• [DIRECTIONS FOR THIS TASK]: Count the lines below that include the word "True", then give that number and no other words.
'''
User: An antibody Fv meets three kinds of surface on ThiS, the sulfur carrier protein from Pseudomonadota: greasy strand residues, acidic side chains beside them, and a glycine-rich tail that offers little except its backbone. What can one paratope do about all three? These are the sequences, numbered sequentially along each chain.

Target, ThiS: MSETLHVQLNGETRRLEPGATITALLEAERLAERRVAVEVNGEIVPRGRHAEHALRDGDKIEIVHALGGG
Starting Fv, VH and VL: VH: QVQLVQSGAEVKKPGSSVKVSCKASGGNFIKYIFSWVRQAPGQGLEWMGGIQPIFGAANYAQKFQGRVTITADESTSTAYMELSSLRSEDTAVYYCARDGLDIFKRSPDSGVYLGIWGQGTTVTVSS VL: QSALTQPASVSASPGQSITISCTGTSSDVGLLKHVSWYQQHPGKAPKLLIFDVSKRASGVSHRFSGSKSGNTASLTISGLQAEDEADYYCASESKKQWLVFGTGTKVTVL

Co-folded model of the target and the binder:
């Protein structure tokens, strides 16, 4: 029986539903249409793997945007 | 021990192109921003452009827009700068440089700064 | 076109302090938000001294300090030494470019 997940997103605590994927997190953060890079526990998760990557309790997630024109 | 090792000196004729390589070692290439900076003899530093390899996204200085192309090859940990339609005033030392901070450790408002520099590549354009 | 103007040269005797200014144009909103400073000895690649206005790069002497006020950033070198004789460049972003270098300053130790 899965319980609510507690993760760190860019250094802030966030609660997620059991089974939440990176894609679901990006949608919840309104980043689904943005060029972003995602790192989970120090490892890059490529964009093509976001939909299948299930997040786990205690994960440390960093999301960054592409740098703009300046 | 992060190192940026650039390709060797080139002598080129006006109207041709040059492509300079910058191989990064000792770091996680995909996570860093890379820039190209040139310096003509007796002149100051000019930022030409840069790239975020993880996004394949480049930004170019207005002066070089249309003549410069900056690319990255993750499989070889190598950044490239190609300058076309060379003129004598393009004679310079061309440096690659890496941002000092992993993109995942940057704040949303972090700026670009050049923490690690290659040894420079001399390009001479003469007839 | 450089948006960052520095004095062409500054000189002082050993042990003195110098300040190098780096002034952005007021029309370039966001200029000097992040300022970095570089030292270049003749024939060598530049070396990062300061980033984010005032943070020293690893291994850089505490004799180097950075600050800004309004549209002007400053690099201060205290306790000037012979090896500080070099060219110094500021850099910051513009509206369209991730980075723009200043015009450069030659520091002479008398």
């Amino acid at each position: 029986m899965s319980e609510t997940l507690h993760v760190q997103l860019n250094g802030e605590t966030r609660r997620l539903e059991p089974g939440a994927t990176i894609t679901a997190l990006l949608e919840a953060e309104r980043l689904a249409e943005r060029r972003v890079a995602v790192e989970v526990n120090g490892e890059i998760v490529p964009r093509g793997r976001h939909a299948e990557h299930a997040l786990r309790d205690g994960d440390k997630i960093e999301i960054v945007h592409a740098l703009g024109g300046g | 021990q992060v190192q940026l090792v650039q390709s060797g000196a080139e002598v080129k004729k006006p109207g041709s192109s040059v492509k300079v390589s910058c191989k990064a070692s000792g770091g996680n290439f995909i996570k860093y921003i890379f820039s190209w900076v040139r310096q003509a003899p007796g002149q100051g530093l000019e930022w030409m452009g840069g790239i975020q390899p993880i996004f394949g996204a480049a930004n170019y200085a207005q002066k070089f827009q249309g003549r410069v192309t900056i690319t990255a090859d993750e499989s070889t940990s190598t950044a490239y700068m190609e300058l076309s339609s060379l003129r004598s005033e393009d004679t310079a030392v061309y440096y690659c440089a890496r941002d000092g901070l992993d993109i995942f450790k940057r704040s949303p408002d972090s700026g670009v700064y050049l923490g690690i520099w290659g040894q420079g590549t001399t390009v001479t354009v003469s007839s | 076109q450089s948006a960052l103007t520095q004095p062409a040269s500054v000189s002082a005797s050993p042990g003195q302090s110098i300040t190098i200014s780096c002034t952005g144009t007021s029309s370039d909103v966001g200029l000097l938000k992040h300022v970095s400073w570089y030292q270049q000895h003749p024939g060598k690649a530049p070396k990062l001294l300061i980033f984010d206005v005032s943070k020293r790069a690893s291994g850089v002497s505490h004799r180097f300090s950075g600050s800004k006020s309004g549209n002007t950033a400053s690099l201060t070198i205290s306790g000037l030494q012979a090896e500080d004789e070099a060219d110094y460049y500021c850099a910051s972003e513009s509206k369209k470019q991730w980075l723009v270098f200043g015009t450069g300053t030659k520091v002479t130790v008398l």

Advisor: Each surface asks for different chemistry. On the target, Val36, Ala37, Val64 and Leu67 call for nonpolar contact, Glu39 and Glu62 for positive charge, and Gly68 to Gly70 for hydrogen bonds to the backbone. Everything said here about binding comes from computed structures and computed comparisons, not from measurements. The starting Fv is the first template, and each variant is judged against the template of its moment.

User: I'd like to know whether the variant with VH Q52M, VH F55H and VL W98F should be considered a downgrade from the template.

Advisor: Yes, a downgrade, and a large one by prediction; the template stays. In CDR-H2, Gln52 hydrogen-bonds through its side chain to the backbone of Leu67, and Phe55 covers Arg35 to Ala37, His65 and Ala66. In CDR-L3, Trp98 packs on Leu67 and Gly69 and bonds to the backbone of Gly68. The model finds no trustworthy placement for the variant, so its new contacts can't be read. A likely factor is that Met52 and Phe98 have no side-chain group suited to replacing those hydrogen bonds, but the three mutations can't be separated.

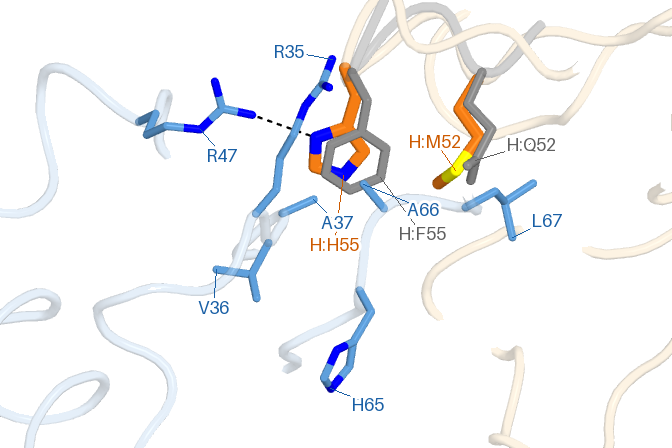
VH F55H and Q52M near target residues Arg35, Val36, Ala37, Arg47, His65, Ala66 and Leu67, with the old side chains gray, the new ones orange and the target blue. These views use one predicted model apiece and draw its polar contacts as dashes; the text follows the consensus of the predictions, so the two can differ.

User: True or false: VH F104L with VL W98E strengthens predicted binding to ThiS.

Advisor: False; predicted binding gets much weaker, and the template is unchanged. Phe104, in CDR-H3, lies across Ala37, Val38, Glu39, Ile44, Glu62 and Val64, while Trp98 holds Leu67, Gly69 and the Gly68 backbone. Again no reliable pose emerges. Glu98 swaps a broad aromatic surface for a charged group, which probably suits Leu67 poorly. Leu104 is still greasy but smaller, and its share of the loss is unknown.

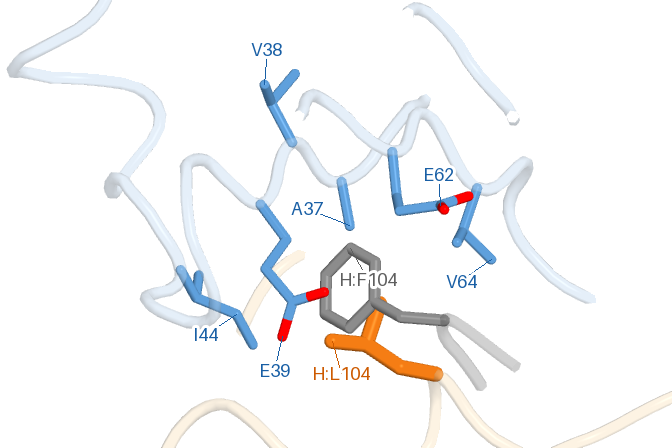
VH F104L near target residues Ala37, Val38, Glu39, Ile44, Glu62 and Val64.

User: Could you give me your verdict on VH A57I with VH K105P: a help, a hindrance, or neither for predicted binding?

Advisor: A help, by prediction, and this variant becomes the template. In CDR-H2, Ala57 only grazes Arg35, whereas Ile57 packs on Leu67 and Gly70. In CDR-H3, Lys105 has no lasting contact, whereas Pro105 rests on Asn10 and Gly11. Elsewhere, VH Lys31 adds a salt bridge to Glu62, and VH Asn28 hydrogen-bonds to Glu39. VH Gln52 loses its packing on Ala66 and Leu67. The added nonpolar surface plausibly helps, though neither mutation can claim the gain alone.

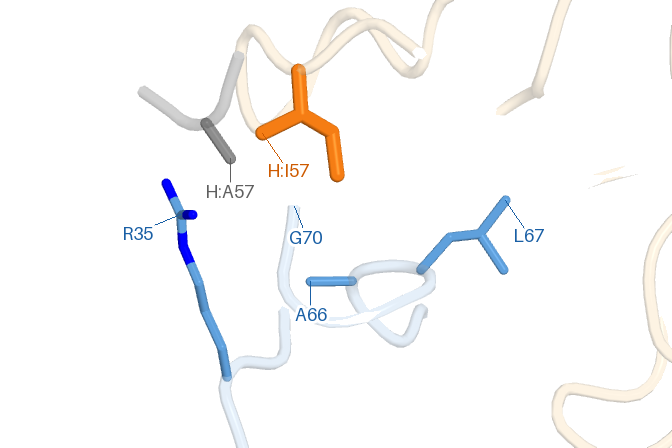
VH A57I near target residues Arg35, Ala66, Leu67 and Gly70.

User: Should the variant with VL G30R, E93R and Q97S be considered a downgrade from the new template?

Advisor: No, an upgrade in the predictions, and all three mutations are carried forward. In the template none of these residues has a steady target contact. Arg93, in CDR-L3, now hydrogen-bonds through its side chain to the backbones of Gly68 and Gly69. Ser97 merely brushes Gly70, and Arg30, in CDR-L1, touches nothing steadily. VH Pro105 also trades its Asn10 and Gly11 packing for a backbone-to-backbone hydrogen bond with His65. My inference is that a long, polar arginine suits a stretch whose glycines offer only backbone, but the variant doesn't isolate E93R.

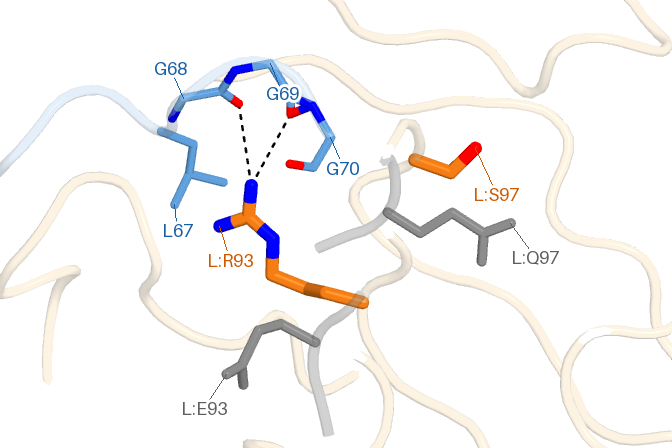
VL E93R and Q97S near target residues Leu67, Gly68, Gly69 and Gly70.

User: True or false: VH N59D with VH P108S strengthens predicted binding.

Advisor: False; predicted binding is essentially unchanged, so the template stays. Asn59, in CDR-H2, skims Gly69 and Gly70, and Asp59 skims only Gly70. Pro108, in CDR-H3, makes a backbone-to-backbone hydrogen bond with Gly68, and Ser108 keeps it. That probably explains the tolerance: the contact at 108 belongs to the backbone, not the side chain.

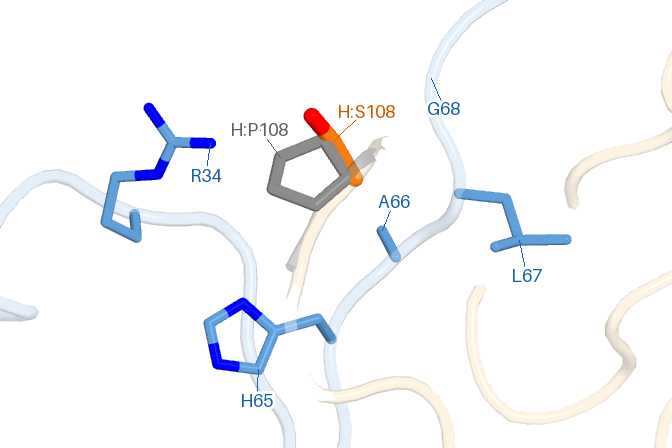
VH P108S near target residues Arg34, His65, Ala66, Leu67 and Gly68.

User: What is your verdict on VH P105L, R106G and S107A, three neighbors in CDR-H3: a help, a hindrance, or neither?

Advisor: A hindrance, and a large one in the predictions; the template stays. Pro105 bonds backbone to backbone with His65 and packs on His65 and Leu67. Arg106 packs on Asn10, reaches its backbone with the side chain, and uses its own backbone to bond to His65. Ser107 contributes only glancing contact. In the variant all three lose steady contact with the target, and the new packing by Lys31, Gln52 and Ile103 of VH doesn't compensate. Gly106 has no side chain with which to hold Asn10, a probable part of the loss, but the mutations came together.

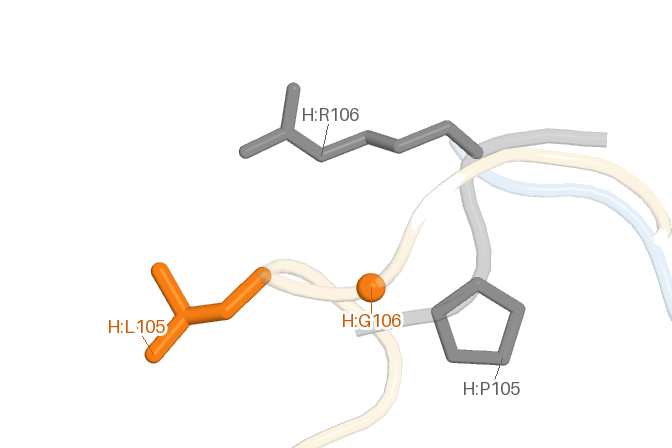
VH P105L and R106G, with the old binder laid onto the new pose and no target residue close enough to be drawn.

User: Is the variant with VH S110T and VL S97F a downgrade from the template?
'''
• [RESPONSE AREA]: 2